### Task material
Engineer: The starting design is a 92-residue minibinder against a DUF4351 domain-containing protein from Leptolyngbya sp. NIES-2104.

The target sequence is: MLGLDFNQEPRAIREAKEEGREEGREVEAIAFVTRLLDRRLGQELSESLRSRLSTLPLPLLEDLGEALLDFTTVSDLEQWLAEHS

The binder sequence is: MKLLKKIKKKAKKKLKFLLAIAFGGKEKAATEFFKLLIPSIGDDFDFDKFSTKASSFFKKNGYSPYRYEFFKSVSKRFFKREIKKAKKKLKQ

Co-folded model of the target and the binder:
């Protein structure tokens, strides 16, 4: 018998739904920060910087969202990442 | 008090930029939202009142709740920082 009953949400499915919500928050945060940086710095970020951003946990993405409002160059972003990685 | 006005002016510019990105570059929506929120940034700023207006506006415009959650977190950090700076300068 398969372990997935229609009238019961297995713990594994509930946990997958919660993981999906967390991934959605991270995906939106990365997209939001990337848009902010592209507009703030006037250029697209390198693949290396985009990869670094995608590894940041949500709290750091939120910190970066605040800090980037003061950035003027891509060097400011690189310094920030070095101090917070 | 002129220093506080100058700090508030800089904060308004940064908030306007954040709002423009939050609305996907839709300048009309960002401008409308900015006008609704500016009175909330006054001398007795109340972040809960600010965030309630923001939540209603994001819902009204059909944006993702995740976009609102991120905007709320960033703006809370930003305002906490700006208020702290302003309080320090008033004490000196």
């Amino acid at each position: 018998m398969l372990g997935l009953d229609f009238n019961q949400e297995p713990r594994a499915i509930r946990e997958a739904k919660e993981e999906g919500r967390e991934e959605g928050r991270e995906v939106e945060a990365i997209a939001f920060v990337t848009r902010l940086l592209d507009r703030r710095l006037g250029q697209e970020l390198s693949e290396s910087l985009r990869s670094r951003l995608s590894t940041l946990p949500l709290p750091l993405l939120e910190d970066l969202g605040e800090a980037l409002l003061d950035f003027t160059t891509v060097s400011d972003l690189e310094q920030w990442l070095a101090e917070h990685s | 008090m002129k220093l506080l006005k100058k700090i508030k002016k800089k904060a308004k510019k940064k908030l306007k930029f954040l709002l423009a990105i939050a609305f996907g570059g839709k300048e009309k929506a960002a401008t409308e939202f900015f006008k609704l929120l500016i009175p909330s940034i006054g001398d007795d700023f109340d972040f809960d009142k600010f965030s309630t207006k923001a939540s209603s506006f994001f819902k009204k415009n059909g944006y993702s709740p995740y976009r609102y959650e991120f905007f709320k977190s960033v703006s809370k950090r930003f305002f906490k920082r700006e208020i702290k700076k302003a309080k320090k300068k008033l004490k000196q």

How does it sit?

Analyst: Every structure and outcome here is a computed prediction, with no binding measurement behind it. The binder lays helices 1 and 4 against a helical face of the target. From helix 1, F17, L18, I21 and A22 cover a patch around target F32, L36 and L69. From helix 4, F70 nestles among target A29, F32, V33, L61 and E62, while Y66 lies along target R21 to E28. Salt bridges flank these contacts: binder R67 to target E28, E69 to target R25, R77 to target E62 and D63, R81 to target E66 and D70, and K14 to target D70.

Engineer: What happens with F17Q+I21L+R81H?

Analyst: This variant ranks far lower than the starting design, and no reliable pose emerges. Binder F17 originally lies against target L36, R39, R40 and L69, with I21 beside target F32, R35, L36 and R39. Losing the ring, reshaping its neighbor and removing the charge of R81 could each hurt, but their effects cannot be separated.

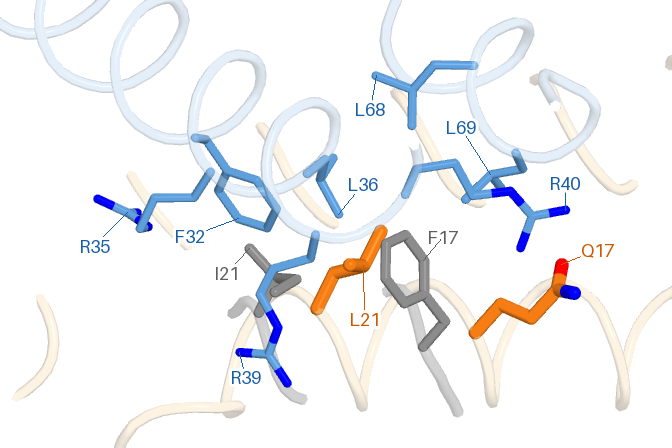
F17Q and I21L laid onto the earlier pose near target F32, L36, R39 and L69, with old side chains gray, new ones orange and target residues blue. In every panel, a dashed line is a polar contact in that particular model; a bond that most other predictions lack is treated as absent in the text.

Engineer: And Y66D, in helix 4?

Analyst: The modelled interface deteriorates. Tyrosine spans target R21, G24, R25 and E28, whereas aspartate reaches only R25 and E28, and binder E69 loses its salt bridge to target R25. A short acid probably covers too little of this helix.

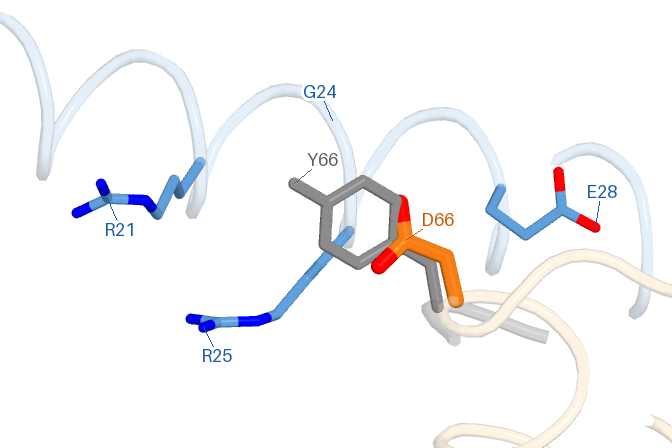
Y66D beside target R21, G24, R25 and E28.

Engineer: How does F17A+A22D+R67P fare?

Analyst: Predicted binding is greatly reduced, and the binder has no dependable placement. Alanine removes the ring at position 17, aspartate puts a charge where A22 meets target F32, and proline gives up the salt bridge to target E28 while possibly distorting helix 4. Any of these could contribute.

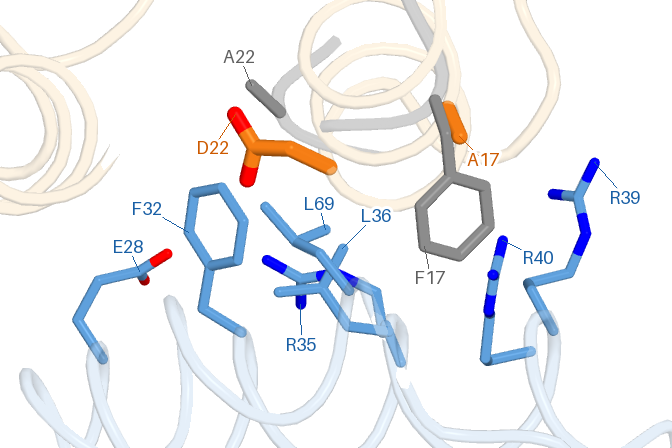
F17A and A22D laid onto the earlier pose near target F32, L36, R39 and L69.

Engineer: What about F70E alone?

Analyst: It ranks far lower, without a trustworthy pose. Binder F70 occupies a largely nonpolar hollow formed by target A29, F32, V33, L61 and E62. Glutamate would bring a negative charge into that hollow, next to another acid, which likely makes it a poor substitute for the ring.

### What needs to be done
Reproduce every entry above in full and exactly, though not its pictures.

### Response area
Engineer: The starting design is a 92-residue minibinder against a DUF4351 domain-containing protein from Leptolyngbya sp. NIES-2104.

The target sequence is: MLGLDFNQEPRAIREAKEEGREEGREVEAIAFVTRLLDRRLGQELSESLRSRLSTLPLPLLEDLGEALLDFTTVSDLEQWLAEHS

The binder sequence is: MKLLKKIKKKAKKKLKFLLAIAFGGKEKAATEFFKLLIPSIGDDFDFDKFSTKASSFFKKNGYSPYRYEFFKSVSKRFFKREIKKAKKKLKQ

Co-folded model of the target and the binder:
């Protein structure tokens, strides 16, 4: 018998739904920060910087969202990442 | 008090930029939202009142709740920082 009953949400499915919500928050945060940086710095970020951003946990993405409002160059972003990685 | 006005002016510019990105570059929506929120940034700023207006506006415009959650977190950090700076300068 398969372990997935229609009238019961297995713990594994509930946990997958919660993981999906967390991934959605991270995906939106990365997209939001990337848009902010592209507009703030006037250029697209390198693949290396985009990869670094995608590894940041949500709290750091939120910190970066605040800090980037003061950035003027891509060097400011690189310094920030070095101090917070 | 002129220093506080100058700090508030800089904060308004940064908030306007954040709002423009939050609305996907839709300048009309960002401008409308900015006008609704500016009175909330006054001398007795109340972040809960600010965030309630923001939540209603994001819902009204059909944006993702995740976009609102991120905007709320960033703006809370930003305002906490700006208020702290302003309080320090008033004490000196």
């Amino acid at each position: 018998m398969l372990g997935l009953d229609f009238n019961q949400e297995p713990r594994a499915i509930r946990e997958a739904k919660e993981e999906g919500r967390e991934e959605g928050r991270e995906v939106e945060a990365i997209a939001f920060v990337t848009r902010l940086l592209d507009r703030r710095l006037g250029q697209e970020l390198s693949e290396s910087l985009r990869s670094r951003l995608s590894t940041l946990p949500l709290p750091l993405l939120e910190d970066l969202g605040e800090a980037l409002l003061d950035f003027t160059t891509v060097s400011d972003l690189e310094q920030w990442l070095a101090e917070h990685s | 008090m002129k220093l506080l006005k100058k700090i508030k002016k800089k904060a308004k510019k940064k908030l306007k930029f954040l709002l423009a990105i939050a609305f996907g570059g839709k300048e009309k929506a960002a401008t409308e939202f900015f006008k609704l929120l500016i009175p909330s940034i006054g001398d007795d700023f109340d972040f809960d009142k600010f965030s309630t207006k923001a939540s209603s506006f994001f819902k009204k415009n059909g944006y993702s709740p995740y976009r609102y959650e991120f905007f709320k977190s960033v703006s809370k950090r930003f305002f906490k920082r700006e208020i702290k700076k302003a309080k320090k300068k008033l004490k000196q």

How does it sit?

Analyst: Every structure and outcome here is a computed prediction, with no binding measurement behind it. The binder lays helices 1 and 4 against a helical face of the target. From helix 1, F17, L18, I21 and A22 cover a patch around target F32, L36 and L69. From helix 4, F70 nestles among target A29, F32, V33, L61 and E62, while Y66 lies along target R21 to E28. Salt bridges flank these contacts: binder R67 to target E28, E69 to target R25, R77 to target E62 and D63, R81 to target E66 and D70, and K14 to target D70.

Engineer: What happens with F17Q+I21L+R81H?

Analyst: This variant ranks far lower than the starting design, and no reliable pose emerges. Binder F17 originally lies against target L36, R39, R40 and L69, with I21 beside target F32, R35, L36 and R39. Losing the ring, reshaping its neighbor and removing the charge of R81 could each hurt, but their effects cannot be separated.

F17Q and I21L laid onto the earlier pose near target F32, L36, R39 and L69, with old side chains gray, new ones orange and target residues blue. In every panel, a dashed line is a polar contact in that particular model; a bond that most other predictions lack is treated as absent in the text.

Engineer: And Y66D, in helix 4?

Analyst: The modelled interface deteriorates. Tyrosine spans target R21, G24, R25 and E28, whereas aspartate reaches only R25 and E28, and binder E69 loses its salt bridge to target R25. A short acid probably covers too little of this helix.

Y66D beside target R21, G24, R25 and E28.

Engineer: How does F17A+A22D+R67P fare?

Analyst: Predicted binding is greatly reduced, and the binder has no dependable placement. Alanine removes the ring at position 17, aspartate puts a charge where A22 meets target F32, and proline gives up the salt bridge to target E28 while possibly distorting helix 4. Any of these could contribute.

F17A and A22D laid onto the earlier pose near target F32, L36, R39 and L69.

Engineer: What about F70E alone?

Analyst: It ranks far lower, without a trustworthy pose. Binder F70 occupies a largely nonpolar hollow formed by target A29, F32, V33, L61 and E62. Glutamate would bring a negative charge into that hollow, next to another acid, which likely makes it a poor substitute for the ring.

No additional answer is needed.